Para que os perpetradores participem no trabalho de perdão, devem estar sintonizados com as onto-epistemologias de reabilitação das vítimas. Estas têm pouco que ver com as políticas neoliberais, os organismos de conhecimento dos peritos e as intocáveis ideias de crescimento, lucro e progresso; é antes de mais, o trabalho regressivo de abrir todas as persianas, para que tudo o que foi quebrado possa ser atendido. Isto não é uma política de desculpas e perdão dirigida por políticos. Este é o tedioso trabalho de tornar o mundo apto a ser vivido em conjunto outra vez.
(…)
Só quando uma ordem onto-epistémica comum, na qual estes crimes sejam imperdoáveis, for acordada pelos descendentes dos perpetradores e das vítimas, é que o mundo pode deixar de ser vivido segundo linhas de diferença. Estas são as condições de reparação e de bem-estar.
O trabalho de perdão e reparação deve ser prosseguido independentemente da prontidão das vítimas. O perdão é o trabalho de tornar a vida na terra novamente sustentável. Por necessidade ou escolha todos aqueles que foram unidos pela violência continuam a partilhar o mesmo mundo, e por isso este trabalho deve ser prosseguido por todos, em coordenação ou não.
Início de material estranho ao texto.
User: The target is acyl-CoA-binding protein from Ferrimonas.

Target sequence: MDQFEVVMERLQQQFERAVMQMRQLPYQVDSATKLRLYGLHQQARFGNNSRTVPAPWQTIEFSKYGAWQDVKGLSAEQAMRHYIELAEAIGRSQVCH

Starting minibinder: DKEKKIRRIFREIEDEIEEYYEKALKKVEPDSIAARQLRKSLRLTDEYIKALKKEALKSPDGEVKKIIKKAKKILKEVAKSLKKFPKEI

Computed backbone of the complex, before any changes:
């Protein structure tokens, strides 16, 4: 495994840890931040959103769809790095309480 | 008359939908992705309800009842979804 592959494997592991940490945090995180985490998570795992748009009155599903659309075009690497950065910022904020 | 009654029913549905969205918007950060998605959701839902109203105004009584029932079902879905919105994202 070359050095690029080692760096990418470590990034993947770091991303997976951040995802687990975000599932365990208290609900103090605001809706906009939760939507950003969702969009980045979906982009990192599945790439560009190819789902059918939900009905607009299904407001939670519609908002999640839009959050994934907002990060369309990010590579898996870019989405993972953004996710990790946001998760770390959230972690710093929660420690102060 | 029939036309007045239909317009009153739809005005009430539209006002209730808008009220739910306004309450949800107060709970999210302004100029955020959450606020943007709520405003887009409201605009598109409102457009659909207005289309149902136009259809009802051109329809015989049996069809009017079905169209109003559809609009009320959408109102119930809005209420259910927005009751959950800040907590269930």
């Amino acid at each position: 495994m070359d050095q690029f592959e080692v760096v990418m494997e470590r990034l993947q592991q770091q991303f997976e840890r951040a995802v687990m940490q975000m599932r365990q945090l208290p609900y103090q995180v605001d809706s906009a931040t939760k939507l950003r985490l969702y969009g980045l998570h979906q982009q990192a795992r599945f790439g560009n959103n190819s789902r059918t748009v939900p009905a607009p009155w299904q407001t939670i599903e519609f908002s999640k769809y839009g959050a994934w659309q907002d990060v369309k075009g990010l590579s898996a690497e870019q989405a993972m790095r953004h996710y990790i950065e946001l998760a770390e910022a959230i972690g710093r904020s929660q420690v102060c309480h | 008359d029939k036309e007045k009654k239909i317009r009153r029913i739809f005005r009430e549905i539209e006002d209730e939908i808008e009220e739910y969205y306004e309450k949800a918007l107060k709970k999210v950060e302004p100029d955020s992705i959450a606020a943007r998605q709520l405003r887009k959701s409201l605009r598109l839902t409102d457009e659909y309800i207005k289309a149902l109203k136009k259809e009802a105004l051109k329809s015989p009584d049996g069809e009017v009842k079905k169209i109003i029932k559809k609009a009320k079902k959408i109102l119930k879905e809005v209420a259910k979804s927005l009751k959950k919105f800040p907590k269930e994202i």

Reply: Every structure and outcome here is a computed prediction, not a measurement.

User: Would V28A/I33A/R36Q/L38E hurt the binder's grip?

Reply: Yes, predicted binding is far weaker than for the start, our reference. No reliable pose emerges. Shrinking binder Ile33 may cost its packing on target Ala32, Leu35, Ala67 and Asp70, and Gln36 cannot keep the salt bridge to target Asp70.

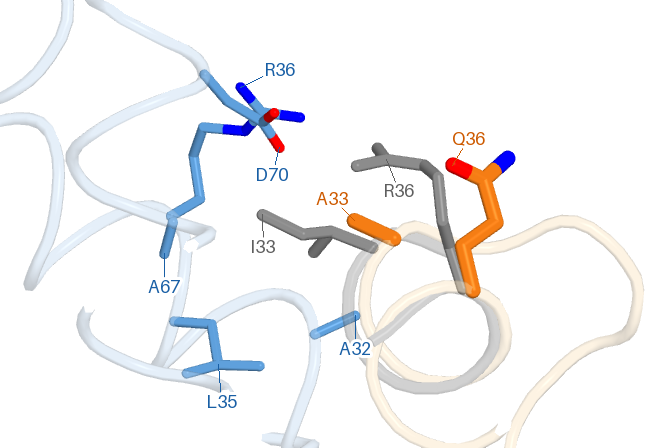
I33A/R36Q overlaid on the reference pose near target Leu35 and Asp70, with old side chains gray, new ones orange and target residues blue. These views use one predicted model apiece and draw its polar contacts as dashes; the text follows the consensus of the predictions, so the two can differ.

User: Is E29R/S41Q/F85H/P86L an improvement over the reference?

No mundo partilhado, o trabalho de perdão é ensaiado uma e outra vez e pode ser actualizado a qualquer momento. Nada pode ser considerado antecipadamente como suficiente e nada pode assegurar a sua conclusão. Que este trabalho seja prosseguido é já um sinal de que começar de novo – imaginando de outro modo – é possível.
Nota
Este pequeno excerto da obra Potential History: Unlearning Imperialism, de Ariella Aisha Azoulay (Verso, 2019) foi traduzido por Inês Beleza Barreiros para por ela ser lido no evento final do projecto ReMapping Memories Lisboa-Hamburg (https://www.re-mapping.eu/pt), a 28 de Maio de 2022, no Goethe Institute, em Lisboa.
A tradução brasileira da obra sairá em breve pela UBU editora.